Belén Iglesias

Personal information
- Full name: Belén Iglesias Marcos
- Born: 6 July 1996 (age 30) Madrid, Spain

Sport
- Sport: Field hockey
- Position: Forward
- Club: Großflottbeker THGC

National team
- Years: Team / Caps / Goals
- 2016–2017: Spain U–21 / 13 / (6)
- 2017–: Spain / 49 / (11)

Medal record
Women's field hockey
Representing Spain
EuroHockey Nations Championship
| Bronze medal – third place | 2019 Antwerp | Team |

= Belén Iglesias =

Spanish field hockey player (born 1996)

Belén Iglesias Marcos (born 6 July 1996) is a field hockey player from Spain, who plays as a forward.

==Personal life==
Belén Iglesias was born and raised in Madrid, Spain. She is the younger sister of Álvaro Iglesias, who plays for the Spanish men's national team.

==Career==
===Club hockey===
Iglesias plays hockey for Großflottbeker THGC. Previously she represented Club de Campo in the División de Honor in Spain, and UHC Hamburg in the German Bundesliga.

===National teams===
====Under–21====
In 2016, Iglesias was a member of the Spanish Under–21 team at the FIH Junior World Cup in Santiago.

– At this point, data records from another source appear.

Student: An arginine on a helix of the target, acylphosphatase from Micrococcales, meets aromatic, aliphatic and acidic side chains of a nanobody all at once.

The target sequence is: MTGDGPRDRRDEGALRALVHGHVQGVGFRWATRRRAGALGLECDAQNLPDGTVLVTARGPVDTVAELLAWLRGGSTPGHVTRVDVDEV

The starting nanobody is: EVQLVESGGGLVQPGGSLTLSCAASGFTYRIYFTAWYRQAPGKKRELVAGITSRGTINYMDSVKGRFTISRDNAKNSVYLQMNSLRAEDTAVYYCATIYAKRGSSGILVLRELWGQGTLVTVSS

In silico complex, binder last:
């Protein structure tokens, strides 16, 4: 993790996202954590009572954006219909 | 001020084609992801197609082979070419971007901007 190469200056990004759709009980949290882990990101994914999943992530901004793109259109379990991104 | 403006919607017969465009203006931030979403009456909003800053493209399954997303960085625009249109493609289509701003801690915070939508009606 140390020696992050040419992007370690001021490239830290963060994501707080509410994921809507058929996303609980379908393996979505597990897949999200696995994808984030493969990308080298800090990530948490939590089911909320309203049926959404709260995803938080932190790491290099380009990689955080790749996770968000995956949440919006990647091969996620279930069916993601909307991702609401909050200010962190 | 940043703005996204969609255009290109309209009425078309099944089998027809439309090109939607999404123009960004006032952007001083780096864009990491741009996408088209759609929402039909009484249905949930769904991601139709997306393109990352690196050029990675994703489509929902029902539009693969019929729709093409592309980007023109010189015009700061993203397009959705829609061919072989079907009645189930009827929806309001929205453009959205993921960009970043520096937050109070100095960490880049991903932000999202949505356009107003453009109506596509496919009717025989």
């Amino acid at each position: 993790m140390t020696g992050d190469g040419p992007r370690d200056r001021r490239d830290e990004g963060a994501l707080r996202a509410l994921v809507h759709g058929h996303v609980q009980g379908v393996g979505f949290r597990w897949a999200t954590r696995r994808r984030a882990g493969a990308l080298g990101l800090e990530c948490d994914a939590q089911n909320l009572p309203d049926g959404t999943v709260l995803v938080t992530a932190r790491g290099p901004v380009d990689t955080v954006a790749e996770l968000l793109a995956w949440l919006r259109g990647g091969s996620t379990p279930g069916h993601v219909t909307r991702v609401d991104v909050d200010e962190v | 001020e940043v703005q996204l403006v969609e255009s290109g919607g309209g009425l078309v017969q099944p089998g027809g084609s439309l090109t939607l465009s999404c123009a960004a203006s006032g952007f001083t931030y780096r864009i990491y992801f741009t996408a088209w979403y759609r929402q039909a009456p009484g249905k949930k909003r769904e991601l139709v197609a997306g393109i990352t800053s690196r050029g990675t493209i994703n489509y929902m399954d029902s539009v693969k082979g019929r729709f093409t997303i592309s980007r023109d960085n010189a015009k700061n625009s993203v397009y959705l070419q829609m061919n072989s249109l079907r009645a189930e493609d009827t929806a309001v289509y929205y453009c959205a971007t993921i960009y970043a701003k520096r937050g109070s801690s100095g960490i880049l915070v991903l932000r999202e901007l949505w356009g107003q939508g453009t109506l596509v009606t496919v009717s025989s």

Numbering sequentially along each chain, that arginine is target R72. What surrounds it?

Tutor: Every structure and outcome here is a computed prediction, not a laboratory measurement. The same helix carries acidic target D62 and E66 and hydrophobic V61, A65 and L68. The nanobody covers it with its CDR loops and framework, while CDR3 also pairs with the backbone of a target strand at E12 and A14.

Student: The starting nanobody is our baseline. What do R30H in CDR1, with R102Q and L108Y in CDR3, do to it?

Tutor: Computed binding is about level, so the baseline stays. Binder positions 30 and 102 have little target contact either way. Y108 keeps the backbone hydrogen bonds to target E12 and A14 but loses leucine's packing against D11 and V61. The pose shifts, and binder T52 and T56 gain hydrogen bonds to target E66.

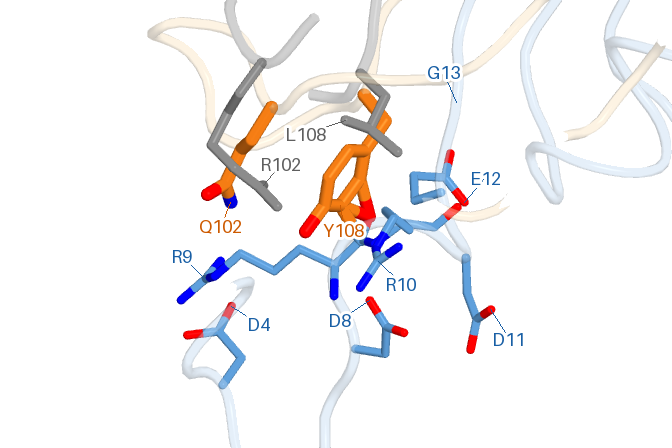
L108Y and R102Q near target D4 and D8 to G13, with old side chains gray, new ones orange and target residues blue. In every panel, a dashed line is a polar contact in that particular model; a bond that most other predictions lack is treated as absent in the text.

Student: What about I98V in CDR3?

She followed this up with an appearance at the 2017 EuroHockey Junior Championship in Valencia where the team finished fifth.

====Red Sticks====
Iglesias made her debut for the Spanish national team, the 'Red Sticks', in 2017.

In 2019, she won her first medal with the national team, taking home bronze at the EuroHockey Championships in Antwerp.